Set down, word for word, every line of the material below from the one containing "R34W is shown" through the one containing "Predicted effect on affinity, Q72K: no", but none of its pictures.

:: Extracted material ::

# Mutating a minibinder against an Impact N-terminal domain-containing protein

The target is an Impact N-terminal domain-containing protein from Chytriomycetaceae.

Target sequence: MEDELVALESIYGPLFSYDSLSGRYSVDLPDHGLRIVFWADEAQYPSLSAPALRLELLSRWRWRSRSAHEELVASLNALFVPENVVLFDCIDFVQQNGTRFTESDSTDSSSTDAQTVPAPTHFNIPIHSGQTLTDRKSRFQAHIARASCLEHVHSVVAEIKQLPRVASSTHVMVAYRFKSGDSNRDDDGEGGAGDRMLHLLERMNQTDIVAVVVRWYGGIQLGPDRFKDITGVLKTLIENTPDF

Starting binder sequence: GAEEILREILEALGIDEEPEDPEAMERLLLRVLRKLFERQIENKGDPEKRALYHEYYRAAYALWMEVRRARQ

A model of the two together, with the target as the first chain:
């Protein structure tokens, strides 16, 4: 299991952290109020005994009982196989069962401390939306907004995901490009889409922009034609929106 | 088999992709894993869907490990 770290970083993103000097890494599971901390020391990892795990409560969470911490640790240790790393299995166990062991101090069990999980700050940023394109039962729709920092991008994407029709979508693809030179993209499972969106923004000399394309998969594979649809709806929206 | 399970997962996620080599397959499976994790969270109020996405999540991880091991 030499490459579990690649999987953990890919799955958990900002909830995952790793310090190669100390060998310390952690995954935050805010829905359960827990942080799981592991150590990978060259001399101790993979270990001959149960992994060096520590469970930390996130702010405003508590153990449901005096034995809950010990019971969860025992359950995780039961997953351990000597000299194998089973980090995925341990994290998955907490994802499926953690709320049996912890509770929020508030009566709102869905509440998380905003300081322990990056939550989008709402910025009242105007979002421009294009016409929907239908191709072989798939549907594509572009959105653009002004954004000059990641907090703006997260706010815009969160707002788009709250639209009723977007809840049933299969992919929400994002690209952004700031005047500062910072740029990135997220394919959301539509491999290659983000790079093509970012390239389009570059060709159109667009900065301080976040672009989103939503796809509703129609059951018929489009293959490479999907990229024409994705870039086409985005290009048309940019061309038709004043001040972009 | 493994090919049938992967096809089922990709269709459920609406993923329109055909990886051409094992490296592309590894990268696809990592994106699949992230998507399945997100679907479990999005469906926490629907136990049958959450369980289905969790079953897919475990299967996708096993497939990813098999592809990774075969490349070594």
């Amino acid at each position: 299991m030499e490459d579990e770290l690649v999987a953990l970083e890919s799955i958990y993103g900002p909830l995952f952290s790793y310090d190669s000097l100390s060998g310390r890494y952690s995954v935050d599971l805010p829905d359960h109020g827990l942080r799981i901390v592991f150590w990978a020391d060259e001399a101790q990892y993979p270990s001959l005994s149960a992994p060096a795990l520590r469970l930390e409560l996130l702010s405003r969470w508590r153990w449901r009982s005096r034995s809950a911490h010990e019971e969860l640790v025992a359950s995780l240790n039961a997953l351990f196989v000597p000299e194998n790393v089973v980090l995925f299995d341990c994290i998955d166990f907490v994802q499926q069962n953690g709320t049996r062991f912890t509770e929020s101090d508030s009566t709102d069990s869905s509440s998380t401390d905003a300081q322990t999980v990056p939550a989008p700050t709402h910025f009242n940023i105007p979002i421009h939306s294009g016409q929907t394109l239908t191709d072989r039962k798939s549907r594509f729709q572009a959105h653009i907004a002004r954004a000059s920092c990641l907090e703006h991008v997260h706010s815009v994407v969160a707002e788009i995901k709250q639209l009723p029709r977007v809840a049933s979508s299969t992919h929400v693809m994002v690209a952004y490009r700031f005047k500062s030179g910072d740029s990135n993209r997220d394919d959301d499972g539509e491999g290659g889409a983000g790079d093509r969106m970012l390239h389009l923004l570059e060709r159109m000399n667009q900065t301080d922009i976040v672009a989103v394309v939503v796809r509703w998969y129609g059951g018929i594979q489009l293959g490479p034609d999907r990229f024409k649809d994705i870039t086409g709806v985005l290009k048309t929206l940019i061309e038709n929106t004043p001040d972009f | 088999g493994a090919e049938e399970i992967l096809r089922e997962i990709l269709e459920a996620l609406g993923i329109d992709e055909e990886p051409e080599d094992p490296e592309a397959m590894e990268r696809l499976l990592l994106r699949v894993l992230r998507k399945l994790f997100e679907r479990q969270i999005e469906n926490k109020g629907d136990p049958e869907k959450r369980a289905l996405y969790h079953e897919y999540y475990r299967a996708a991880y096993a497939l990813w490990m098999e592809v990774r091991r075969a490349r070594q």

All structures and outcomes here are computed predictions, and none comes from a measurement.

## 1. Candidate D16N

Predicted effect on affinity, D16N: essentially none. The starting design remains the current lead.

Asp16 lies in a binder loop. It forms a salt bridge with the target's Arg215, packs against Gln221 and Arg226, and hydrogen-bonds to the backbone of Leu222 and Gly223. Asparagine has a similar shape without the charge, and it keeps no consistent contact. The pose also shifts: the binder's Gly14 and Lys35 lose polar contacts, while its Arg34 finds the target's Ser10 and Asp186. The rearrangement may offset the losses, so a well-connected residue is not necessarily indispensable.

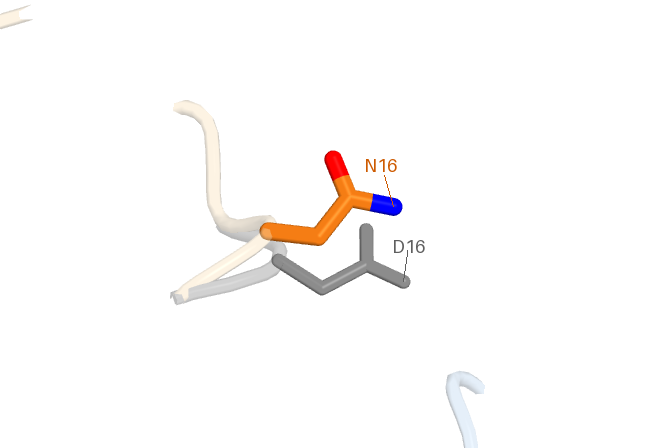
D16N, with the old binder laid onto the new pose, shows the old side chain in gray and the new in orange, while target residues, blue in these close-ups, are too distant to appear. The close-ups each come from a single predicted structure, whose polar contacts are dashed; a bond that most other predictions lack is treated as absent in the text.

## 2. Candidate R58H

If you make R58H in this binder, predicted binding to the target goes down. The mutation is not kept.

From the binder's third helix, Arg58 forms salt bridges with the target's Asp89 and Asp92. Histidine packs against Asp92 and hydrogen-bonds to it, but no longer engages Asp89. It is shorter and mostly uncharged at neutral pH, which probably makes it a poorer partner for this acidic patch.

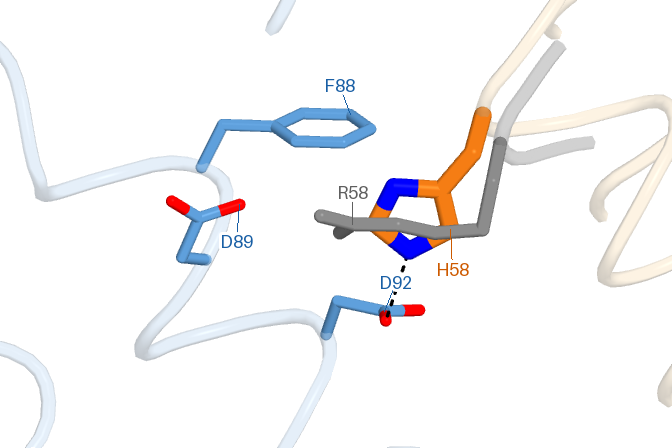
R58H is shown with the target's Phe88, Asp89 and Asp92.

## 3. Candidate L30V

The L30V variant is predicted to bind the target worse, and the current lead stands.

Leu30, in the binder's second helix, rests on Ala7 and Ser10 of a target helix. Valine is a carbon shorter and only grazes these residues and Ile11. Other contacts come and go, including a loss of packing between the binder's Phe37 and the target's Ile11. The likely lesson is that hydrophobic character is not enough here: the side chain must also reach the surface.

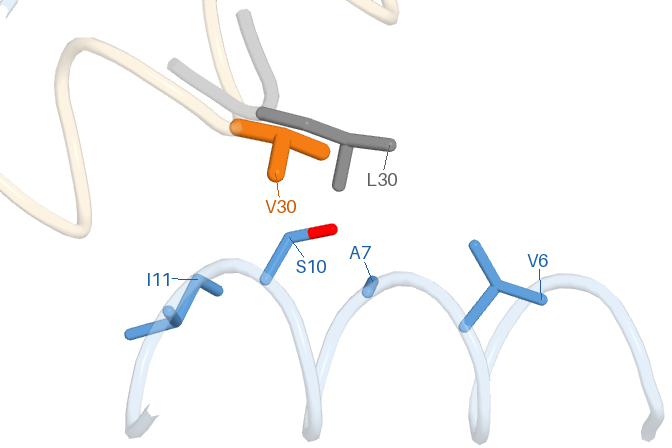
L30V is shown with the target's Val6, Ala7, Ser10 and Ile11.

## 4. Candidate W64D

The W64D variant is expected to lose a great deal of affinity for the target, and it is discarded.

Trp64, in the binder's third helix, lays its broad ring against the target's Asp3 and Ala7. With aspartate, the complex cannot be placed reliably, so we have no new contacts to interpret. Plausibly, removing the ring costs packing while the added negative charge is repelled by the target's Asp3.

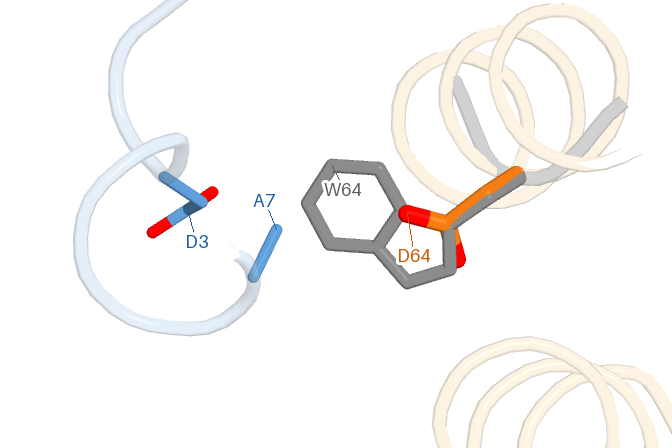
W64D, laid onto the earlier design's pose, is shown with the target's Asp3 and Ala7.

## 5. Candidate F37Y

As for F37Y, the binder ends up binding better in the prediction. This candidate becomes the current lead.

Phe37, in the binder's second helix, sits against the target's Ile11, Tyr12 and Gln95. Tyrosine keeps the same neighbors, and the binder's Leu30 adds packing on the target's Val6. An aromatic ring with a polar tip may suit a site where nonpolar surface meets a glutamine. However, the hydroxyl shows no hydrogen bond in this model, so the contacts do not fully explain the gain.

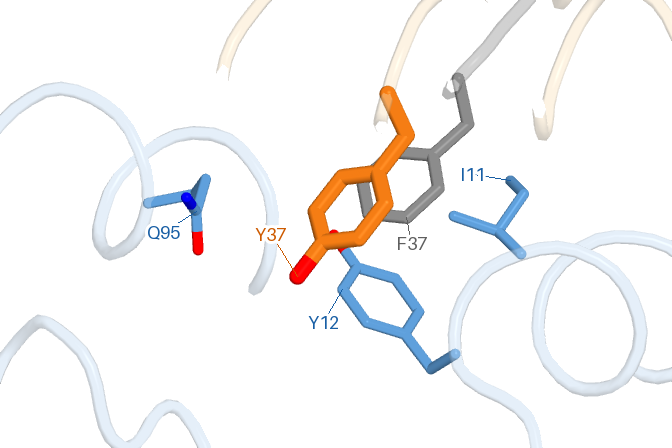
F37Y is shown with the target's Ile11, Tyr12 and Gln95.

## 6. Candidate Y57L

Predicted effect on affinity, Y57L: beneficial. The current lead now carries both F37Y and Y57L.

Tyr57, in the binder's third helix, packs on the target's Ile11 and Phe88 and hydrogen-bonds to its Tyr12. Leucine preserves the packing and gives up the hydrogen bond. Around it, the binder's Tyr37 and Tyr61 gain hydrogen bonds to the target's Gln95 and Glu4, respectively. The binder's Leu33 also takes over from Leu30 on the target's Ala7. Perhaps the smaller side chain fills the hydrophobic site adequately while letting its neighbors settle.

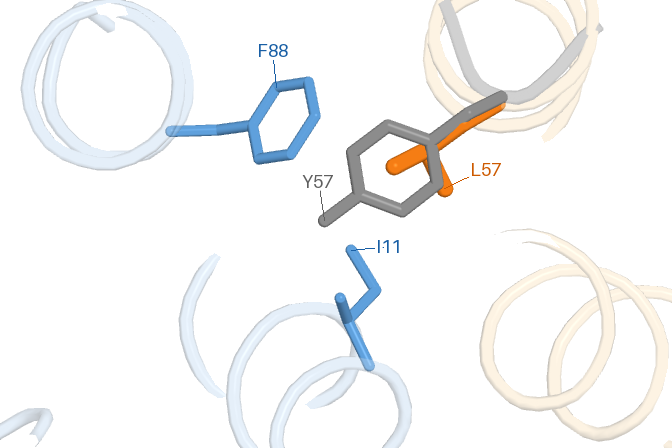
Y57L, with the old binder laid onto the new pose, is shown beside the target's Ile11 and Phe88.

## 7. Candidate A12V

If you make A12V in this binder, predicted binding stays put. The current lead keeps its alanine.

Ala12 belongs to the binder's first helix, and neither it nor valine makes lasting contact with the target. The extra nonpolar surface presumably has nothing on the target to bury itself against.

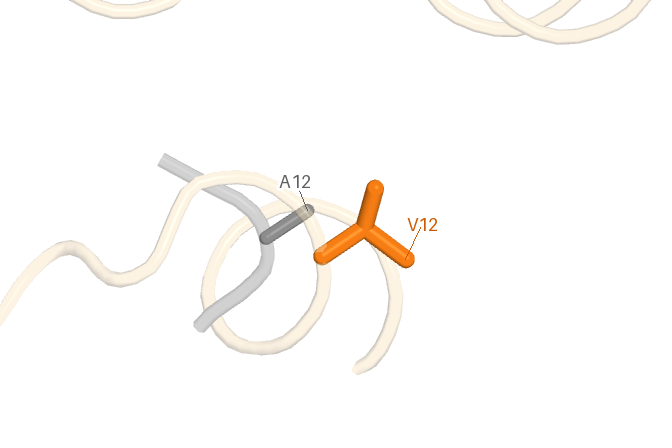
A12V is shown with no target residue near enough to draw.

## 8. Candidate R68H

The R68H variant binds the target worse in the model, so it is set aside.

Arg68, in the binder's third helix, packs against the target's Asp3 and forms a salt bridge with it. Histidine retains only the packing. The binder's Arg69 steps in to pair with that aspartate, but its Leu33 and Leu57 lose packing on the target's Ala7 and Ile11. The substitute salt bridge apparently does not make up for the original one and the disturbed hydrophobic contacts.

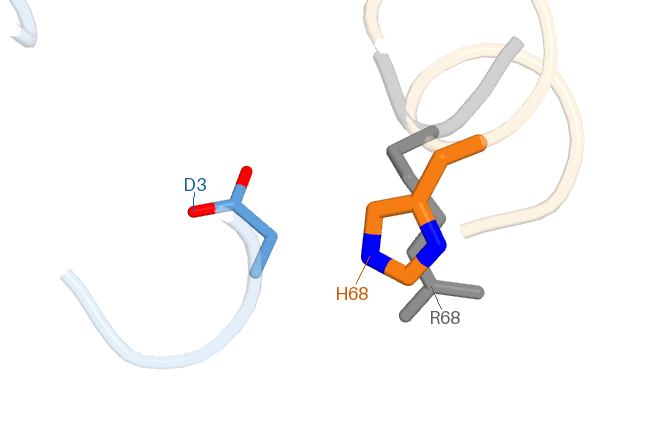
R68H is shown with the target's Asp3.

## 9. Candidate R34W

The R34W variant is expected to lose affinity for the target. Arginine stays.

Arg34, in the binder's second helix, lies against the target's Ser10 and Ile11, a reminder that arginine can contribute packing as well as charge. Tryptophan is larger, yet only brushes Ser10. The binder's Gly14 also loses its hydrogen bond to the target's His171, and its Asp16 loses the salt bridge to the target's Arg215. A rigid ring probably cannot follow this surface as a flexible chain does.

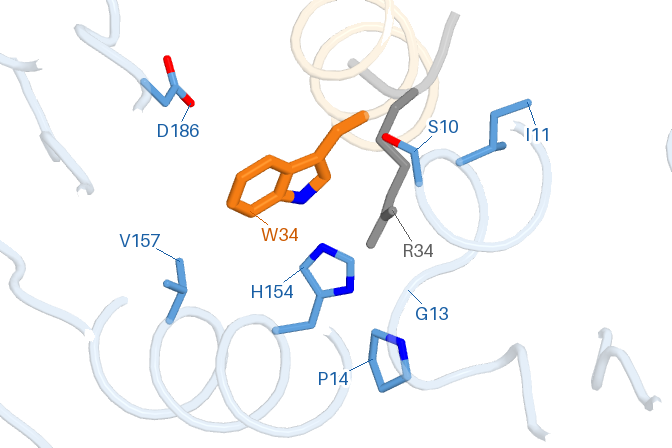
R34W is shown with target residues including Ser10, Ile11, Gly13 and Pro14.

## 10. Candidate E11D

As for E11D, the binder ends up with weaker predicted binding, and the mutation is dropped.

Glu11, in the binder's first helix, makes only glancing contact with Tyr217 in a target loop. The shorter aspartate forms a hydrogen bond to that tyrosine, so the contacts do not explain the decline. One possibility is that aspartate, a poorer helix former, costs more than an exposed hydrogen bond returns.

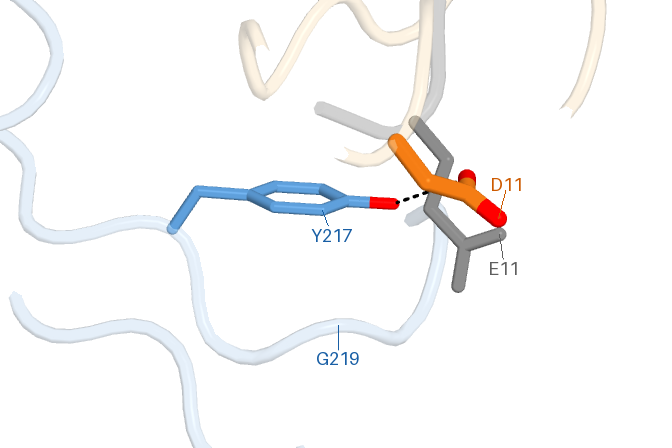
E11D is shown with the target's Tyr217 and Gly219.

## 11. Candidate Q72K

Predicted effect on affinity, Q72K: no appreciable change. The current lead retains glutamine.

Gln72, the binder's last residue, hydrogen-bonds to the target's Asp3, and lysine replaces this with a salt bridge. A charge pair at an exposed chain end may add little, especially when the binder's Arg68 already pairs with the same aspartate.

:::

◆ **Expected answer**
R34W is shown with target residues including Ser10, Ile11, Gly13 and Pro14.

## 10. Candidate E11D

As for E11D, the binder ends up with weaker predicted binding, and the mutation is dropped.

Glu11, in the binder's first helix, makes only glancing contact with Tyr217 in a target loop. The shorter aspartate forms a hydrogen bond to that tyrosine, so the contacts do not explain the decline. One possibility is that aspartate, a poorer helix former, costs more than an exposed hydrogen bond returns.

E11D is shown with the target's Tyr217 and Gly219.

## 11. Candidate Q72K

Predicted effect on affinity, Q72K: no appreciable change. The current lead retains glutamine.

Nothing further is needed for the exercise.